**** Task data

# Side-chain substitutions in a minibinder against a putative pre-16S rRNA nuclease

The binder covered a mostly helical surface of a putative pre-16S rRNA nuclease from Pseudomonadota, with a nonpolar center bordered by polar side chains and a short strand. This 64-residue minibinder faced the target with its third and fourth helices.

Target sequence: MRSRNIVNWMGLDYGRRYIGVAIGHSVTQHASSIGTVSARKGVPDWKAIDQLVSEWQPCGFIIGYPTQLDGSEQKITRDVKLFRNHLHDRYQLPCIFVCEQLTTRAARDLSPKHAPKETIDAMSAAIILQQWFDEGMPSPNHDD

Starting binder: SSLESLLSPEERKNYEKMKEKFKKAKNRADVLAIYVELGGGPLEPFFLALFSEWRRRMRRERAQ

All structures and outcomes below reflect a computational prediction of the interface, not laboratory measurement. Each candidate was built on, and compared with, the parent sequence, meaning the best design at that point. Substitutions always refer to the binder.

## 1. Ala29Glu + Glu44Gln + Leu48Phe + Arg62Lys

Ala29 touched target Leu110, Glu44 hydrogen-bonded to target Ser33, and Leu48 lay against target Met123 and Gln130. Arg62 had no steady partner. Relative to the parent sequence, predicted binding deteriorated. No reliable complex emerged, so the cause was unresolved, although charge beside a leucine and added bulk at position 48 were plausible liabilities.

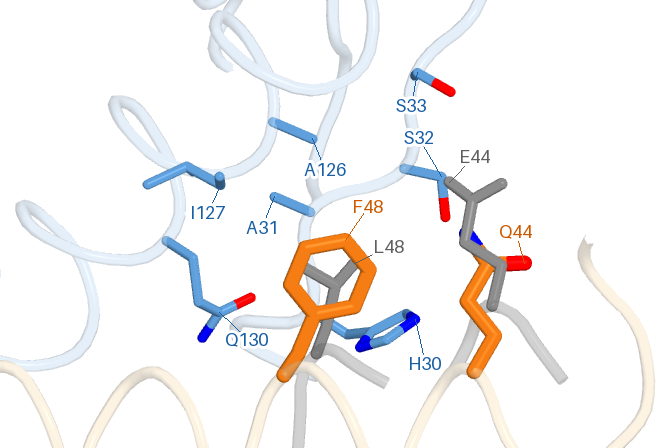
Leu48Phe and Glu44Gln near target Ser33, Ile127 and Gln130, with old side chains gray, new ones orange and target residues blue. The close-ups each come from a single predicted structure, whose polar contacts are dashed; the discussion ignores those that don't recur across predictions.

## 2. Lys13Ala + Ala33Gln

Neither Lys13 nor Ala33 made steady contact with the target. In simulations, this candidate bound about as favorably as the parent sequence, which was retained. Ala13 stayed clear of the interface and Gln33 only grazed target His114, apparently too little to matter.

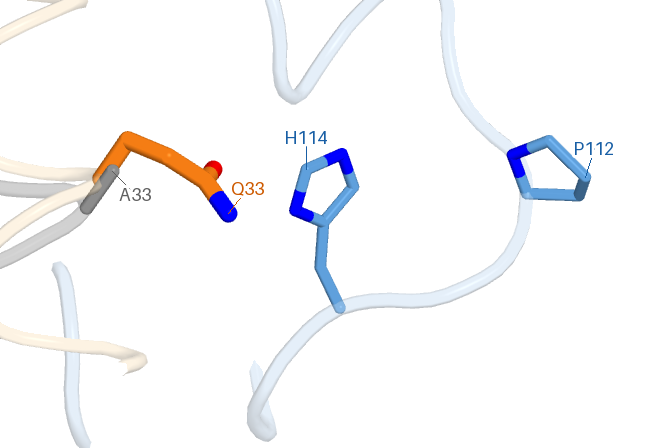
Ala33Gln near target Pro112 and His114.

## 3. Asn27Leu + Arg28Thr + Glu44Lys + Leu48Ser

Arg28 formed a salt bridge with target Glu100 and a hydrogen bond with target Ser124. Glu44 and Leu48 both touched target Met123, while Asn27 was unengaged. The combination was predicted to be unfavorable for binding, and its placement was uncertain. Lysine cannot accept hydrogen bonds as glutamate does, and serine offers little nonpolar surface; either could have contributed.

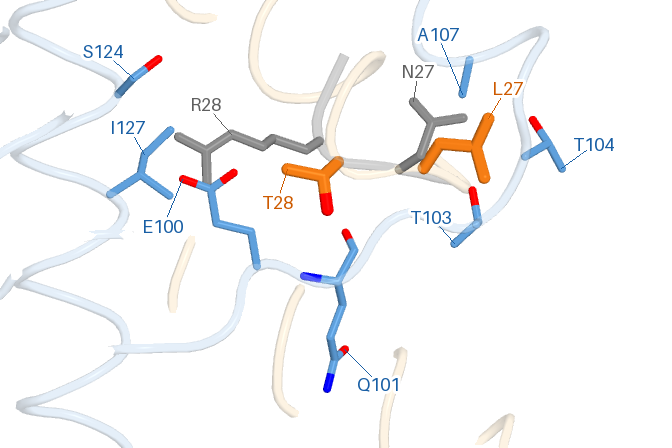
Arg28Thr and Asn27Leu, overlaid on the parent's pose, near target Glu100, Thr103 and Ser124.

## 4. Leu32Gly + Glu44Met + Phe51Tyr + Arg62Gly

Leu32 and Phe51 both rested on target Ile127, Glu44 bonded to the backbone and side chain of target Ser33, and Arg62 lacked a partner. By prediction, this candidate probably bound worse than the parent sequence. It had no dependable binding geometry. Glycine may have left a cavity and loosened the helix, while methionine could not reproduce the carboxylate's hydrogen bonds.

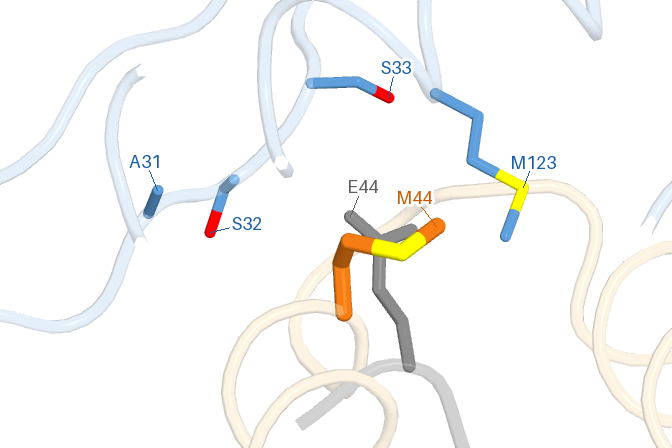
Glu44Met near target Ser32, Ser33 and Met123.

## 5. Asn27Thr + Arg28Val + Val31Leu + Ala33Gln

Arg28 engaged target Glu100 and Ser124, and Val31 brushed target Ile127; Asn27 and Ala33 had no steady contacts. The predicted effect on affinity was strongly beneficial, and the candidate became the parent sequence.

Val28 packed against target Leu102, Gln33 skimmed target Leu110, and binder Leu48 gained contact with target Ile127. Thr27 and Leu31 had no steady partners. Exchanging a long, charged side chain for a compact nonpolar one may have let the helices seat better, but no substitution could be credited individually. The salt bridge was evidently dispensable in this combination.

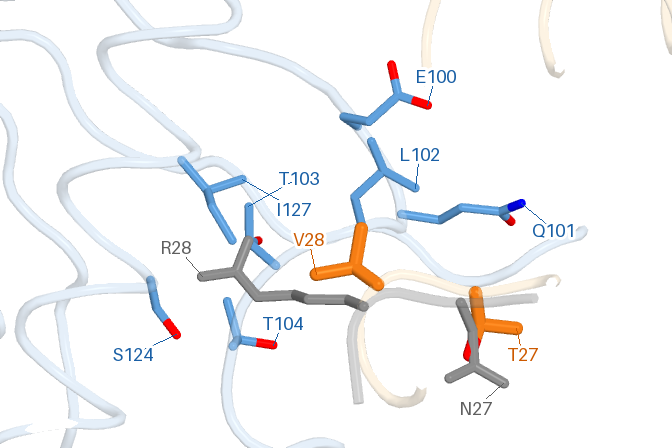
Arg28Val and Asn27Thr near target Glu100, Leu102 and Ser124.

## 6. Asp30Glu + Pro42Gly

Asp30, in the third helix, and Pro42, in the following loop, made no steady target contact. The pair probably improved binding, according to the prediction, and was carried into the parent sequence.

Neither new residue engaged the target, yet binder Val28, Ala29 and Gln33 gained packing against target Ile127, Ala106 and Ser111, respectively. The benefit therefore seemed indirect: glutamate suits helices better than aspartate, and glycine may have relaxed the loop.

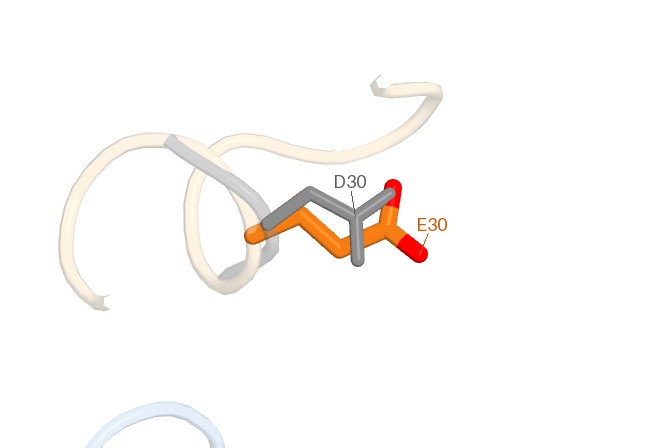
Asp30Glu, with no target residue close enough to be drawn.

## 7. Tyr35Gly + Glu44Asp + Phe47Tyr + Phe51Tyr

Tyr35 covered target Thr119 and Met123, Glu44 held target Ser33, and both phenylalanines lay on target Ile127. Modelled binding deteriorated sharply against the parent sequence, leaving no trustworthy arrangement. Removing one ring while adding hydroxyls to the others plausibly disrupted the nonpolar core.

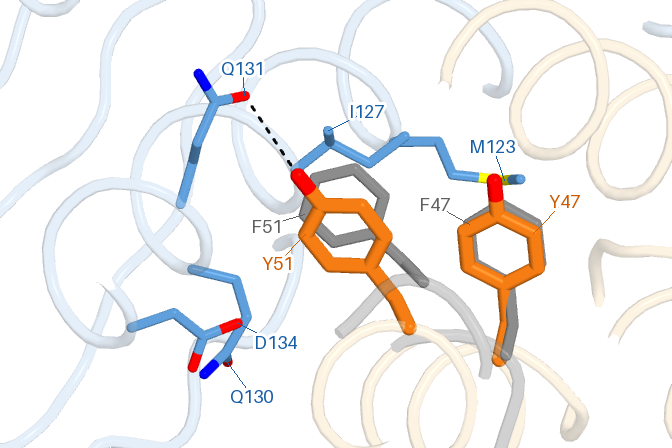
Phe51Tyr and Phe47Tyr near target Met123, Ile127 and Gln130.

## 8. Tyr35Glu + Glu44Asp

********

## Exercise objective
Above are some records. Output exactly the lines from the one that contains "Neither new residue" to the one that contains "## 7. Tyr35Gly", keeping both, and omit the pictures.

## Answer section
Neither new residue engaged the target, yet binder Val28, Ala29 and Gln33 gained packing against target Ile127, Ala106 and Ser111, respectively. The benefit therefore seemed indirect: glutamate suits helices better than aspartate, and glycine may have relaxed the loop.

Asp30Glu, with no target residue close enough to be drawn.

## 7. Tyr35Gly + Glu44Asp + Phe47Tyr + Phe51Tyr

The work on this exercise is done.